§ **PROBLEM REQUIREMENTS**
Every line below from the one containing "Target, a bacterial" through the one containing "Computed backbone of" must be transcribed exactly. Omit all lines outside that stretch.

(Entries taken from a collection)
* * *
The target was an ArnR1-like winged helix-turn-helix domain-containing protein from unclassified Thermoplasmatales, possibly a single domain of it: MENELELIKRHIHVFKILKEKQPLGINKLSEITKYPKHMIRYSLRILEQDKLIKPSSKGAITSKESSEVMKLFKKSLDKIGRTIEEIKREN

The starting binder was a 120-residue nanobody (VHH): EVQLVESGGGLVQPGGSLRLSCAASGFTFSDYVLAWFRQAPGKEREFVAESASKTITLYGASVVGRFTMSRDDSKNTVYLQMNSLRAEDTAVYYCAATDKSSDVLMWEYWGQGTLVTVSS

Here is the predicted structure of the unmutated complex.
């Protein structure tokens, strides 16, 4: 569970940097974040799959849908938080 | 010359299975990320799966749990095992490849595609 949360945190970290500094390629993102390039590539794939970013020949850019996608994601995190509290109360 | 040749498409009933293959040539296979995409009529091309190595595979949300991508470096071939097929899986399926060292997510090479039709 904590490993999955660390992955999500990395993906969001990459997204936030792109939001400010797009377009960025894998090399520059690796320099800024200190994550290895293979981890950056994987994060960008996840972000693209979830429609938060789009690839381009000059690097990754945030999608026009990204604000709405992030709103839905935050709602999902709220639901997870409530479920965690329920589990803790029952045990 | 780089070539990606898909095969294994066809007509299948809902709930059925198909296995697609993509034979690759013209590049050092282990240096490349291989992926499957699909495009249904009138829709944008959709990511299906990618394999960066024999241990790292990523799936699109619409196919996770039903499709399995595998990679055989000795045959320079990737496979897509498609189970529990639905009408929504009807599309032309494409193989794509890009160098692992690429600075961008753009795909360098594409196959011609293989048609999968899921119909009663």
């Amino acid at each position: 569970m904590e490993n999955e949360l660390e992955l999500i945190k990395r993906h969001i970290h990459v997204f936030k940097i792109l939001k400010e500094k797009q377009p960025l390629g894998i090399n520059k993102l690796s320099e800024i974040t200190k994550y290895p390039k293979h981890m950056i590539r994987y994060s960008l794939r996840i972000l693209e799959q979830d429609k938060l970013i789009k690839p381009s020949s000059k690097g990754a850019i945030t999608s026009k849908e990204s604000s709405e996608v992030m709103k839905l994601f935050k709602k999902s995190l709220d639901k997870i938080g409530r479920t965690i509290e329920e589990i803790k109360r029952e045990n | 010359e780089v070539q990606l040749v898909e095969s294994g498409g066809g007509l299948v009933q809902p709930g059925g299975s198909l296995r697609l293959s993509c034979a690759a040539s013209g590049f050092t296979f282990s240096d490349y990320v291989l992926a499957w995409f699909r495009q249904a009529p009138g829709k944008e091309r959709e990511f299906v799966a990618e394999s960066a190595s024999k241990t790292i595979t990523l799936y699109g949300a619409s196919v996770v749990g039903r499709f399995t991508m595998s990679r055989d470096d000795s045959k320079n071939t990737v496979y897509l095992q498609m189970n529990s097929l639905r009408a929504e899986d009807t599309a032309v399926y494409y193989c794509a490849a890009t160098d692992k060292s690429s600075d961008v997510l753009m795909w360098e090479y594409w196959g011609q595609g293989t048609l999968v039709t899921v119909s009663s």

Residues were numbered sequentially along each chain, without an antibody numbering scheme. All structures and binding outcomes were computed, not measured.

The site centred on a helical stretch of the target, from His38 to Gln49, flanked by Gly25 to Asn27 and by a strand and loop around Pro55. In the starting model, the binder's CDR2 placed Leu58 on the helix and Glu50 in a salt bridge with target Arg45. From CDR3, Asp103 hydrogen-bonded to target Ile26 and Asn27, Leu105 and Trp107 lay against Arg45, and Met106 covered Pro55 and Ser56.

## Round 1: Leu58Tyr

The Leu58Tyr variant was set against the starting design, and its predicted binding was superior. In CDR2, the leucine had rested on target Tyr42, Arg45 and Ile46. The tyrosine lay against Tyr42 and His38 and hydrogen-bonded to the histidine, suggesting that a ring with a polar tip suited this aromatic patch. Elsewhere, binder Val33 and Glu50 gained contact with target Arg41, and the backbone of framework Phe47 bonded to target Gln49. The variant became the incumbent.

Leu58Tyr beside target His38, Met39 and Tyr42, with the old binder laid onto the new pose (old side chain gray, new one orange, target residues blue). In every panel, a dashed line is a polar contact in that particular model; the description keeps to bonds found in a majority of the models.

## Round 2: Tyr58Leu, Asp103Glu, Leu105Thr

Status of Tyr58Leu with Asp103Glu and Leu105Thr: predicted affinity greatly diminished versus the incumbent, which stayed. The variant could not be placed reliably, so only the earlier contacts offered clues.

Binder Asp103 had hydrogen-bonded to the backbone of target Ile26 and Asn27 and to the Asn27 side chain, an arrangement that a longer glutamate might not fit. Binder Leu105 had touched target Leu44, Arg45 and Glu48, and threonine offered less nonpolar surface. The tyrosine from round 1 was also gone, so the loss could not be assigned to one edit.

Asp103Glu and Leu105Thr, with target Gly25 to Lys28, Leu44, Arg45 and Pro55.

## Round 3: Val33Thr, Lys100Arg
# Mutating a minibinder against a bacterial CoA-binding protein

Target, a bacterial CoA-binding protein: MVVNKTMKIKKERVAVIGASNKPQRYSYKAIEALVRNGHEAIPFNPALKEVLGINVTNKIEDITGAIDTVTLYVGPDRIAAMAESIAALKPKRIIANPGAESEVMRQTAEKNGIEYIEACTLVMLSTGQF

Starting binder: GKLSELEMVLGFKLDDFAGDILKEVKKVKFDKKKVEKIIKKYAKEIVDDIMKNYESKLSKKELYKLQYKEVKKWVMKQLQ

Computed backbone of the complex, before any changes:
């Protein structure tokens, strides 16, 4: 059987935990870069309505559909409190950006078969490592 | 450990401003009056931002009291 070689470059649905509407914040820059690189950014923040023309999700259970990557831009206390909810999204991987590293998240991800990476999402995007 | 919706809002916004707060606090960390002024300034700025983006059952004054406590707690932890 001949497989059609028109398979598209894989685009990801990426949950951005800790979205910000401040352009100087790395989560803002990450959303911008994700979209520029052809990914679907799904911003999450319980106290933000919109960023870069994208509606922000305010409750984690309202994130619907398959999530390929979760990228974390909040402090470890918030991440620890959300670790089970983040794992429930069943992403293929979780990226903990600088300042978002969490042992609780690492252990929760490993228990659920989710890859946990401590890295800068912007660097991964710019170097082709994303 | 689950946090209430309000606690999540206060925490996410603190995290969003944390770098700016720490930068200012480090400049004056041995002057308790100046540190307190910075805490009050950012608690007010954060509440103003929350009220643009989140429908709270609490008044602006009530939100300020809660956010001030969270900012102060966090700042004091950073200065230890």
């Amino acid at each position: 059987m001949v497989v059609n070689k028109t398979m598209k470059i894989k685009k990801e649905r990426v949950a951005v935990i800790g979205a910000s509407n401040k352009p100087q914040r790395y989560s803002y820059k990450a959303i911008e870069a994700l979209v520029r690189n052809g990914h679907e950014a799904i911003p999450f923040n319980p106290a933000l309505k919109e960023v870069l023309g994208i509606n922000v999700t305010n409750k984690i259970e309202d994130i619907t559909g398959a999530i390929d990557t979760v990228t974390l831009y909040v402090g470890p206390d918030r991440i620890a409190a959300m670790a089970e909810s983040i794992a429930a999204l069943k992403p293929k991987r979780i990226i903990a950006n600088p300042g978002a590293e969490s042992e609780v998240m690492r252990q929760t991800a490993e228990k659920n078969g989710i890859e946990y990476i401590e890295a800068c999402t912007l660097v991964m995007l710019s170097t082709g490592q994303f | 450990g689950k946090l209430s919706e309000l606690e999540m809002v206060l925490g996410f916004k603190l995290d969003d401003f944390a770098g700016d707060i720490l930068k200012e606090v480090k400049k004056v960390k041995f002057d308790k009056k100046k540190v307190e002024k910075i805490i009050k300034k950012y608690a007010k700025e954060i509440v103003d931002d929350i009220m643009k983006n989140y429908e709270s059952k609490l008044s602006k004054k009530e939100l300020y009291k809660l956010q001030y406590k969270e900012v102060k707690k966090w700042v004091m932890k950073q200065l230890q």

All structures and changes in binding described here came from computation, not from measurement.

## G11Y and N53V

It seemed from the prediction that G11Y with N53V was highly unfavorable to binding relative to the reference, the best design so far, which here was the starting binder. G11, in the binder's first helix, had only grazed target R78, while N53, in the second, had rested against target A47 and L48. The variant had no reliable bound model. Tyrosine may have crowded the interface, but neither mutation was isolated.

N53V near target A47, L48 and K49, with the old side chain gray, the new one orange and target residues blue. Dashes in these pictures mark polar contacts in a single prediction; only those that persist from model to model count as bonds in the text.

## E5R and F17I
* * *
§ **ANSWER TO THIS EXERCISE**
Target, a bacterial CoA-binding protein: MVVNKTMKIKKERVAVIGASNKPQRYSYKAIEALVRNGHEAIPFNPALKEVLGINVTNKIEDITGAIDTVTLYVGPDRIAAMAESIAALKPKRIIANPGAESEVMRQTAEKNGIEYIEACTLVMLSTGQF

Starting binder: GKLSELEMVLGFKLDDFAGDILKEVKKVKFDKKKVEKIIKKYAKEIVDDIMKNYESKLSKKELYKLQYKEVKKWVMKQLQ

Computed backbone of the complex, before any changes:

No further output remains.